In 1973, in the centenary of the song festival, the first folk music concert in the history of the song festival took place in the Great Hall of the University of Latvia; they will be held in the future.
Looking at it from today’s eyes, its program is fully arranged and does not differ much from what is heard at other song festival concerts, however, the recently founded Libyan song ensemble “Līvlist”, which presents the beginnings of such an important folklore movement for Latvia, and the choir of Riga 6th secondary school, led by Gunas Āboliņa, are also part of the event. an ensemble whose music becomes one of the discoveries of the festival.

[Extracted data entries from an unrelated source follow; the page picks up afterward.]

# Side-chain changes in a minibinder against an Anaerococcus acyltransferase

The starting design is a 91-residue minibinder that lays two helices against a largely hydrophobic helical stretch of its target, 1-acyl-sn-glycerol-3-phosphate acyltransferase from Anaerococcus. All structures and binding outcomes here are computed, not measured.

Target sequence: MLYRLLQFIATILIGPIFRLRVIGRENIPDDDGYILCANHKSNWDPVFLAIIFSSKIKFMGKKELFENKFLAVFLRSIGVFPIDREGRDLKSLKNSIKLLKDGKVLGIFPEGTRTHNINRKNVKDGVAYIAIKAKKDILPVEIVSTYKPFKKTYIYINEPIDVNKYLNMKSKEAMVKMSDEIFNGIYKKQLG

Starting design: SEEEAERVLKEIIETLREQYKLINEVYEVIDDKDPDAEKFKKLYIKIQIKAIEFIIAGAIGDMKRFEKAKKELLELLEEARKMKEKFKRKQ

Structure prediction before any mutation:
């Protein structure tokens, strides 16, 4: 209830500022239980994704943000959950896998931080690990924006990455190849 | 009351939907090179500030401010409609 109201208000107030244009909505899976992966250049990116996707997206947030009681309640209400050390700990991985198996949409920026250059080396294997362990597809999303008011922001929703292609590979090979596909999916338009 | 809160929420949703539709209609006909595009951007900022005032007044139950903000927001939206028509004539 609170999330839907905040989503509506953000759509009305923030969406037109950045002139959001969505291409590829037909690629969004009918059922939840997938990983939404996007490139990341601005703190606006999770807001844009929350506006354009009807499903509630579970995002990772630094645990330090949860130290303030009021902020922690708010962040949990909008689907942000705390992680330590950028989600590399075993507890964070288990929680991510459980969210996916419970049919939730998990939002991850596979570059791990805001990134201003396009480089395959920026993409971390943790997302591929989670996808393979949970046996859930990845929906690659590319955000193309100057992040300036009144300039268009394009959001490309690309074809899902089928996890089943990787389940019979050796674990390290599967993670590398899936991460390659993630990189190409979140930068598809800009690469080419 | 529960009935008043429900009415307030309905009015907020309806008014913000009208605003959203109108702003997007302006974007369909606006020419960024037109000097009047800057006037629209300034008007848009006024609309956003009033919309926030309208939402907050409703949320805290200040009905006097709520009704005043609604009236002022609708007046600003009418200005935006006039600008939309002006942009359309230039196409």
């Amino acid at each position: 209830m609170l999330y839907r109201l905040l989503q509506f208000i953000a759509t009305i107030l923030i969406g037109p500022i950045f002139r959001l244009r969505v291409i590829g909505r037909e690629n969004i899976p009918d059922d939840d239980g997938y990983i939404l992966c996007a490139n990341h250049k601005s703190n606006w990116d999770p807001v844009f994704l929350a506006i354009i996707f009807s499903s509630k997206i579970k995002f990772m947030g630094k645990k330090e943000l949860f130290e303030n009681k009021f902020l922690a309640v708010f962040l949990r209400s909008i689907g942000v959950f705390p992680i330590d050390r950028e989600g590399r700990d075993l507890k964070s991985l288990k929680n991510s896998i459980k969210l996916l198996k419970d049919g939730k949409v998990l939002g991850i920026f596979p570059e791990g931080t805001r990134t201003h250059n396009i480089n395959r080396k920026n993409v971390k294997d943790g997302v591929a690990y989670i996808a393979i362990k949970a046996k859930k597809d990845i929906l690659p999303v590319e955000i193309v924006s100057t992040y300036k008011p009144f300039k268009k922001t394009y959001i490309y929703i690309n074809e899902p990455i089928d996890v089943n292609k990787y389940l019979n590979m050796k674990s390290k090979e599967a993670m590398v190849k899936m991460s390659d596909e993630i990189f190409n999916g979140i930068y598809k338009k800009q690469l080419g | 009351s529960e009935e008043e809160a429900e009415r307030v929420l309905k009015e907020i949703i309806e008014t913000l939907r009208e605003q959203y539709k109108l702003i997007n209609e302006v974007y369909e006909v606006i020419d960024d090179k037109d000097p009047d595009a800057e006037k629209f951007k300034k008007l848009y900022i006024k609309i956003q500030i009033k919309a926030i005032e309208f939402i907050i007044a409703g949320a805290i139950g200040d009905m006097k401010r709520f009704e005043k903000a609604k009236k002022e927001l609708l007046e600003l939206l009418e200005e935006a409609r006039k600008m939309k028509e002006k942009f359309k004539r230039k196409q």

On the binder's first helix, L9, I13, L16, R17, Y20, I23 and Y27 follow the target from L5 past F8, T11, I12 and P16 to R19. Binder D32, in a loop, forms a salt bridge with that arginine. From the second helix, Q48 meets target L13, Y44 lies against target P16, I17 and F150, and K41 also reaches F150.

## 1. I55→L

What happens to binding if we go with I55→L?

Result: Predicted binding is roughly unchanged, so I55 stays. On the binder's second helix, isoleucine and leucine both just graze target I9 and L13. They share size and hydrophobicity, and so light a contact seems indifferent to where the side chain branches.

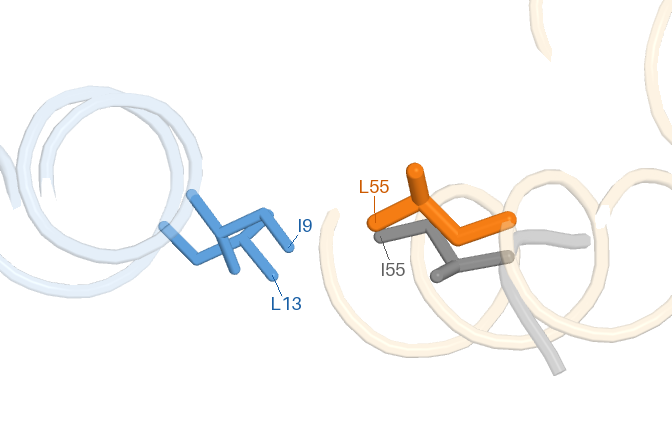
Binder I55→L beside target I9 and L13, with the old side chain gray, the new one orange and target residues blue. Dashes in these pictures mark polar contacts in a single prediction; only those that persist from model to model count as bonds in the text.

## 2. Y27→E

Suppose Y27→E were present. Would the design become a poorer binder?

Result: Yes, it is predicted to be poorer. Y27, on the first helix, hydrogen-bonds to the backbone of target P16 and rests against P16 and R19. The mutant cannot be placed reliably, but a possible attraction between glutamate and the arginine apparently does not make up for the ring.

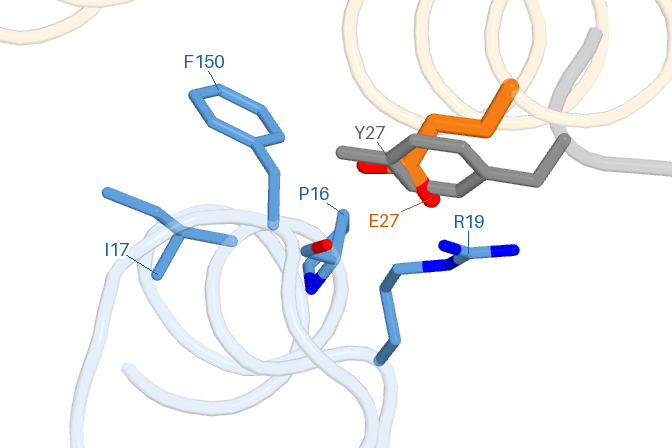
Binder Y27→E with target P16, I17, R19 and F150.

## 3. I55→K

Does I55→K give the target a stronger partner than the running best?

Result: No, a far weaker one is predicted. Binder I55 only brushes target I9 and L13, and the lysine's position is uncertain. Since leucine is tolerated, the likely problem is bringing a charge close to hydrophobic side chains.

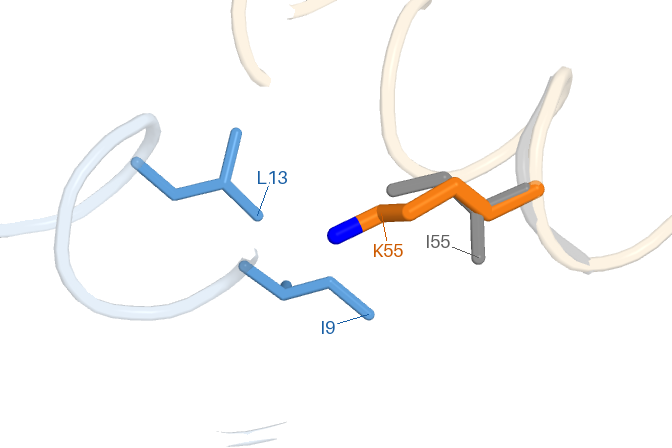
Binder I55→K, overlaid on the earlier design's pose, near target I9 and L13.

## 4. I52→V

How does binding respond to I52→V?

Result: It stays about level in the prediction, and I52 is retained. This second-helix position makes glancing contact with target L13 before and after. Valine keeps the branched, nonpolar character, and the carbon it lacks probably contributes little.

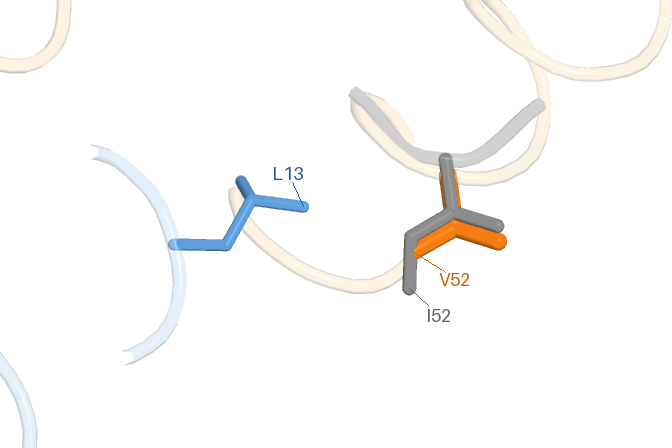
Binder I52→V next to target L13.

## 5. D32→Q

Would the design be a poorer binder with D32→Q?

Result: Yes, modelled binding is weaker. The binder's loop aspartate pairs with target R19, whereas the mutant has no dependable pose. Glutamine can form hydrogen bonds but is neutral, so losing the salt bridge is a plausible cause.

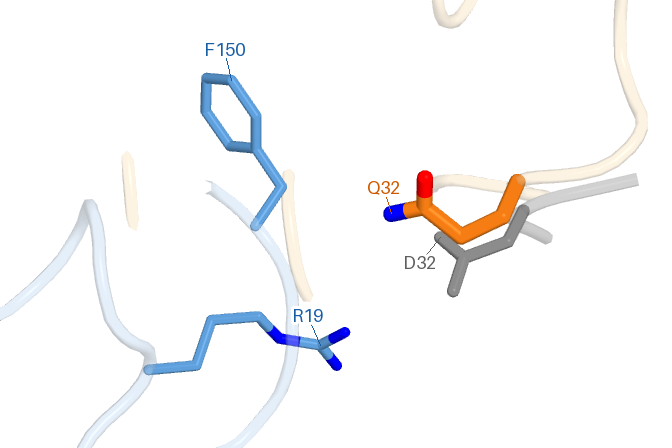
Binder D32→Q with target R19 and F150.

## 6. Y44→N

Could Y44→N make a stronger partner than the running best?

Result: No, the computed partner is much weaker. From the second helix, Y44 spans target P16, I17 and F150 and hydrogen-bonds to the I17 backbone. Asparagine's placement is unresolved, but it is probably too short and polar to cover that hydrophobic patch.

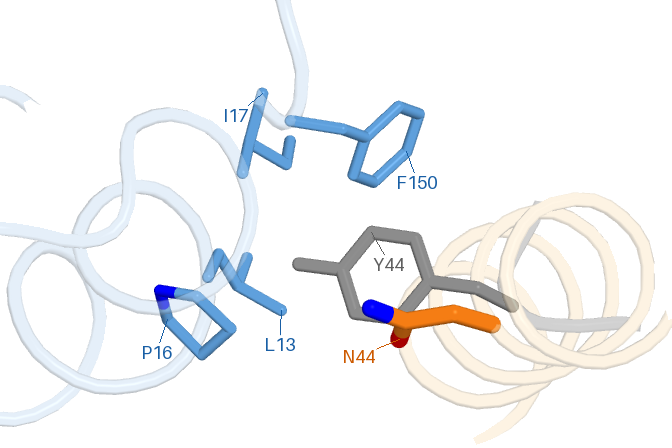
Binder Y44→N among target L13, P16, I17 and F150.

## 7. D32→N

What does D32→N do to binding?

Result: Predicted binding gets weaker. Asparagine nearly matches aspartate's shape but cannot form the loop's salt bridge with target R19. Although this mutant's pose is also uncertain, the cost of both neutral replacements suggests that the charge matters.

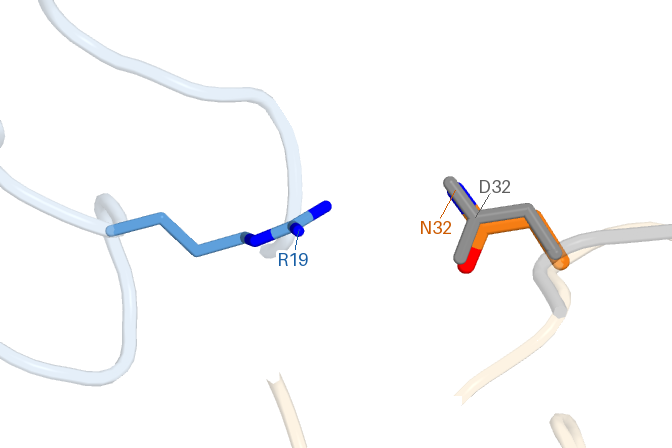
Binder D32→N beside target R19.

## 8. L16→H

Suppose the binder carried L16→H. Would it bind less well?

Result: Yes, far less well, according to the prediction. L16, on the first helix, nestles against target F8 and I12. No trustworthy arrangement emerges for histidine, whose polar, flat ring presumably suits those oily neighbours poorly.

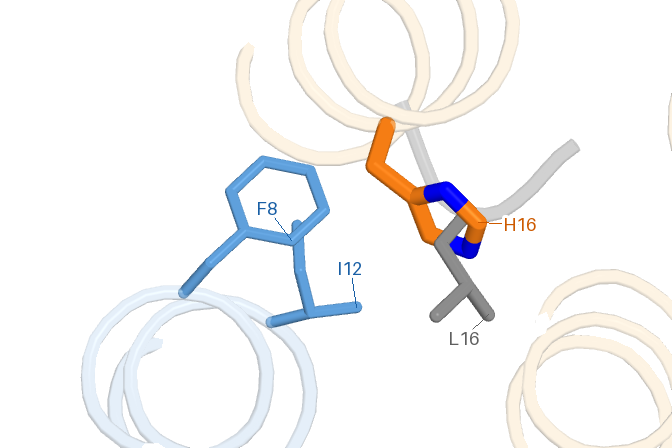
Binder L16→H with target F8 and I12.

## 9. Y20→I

Already in the folk music concert program of the 1980 song festival, we also find several ethnographic performances that introduce the authentic, raw folklore layer into the festival.
During the 19th Song Festival in 1985, the first event of ethnographic ensembles “Convocation of the Regions” was held in the Ethnographic Open Air Museum of Latvia, with the participation of the most prominent Latvian folklore ensembles. This event arouses great interest in society and wide resonance in creative circles, contributing to the upcoming events of the Singing Revolution.
Since then, both traditional cultural events and the parade of various other folk musical practices have become an integral part of the song festival. Today, there is also a separate event for children’s folklore ensembles – the new generation of inheritors of traditions.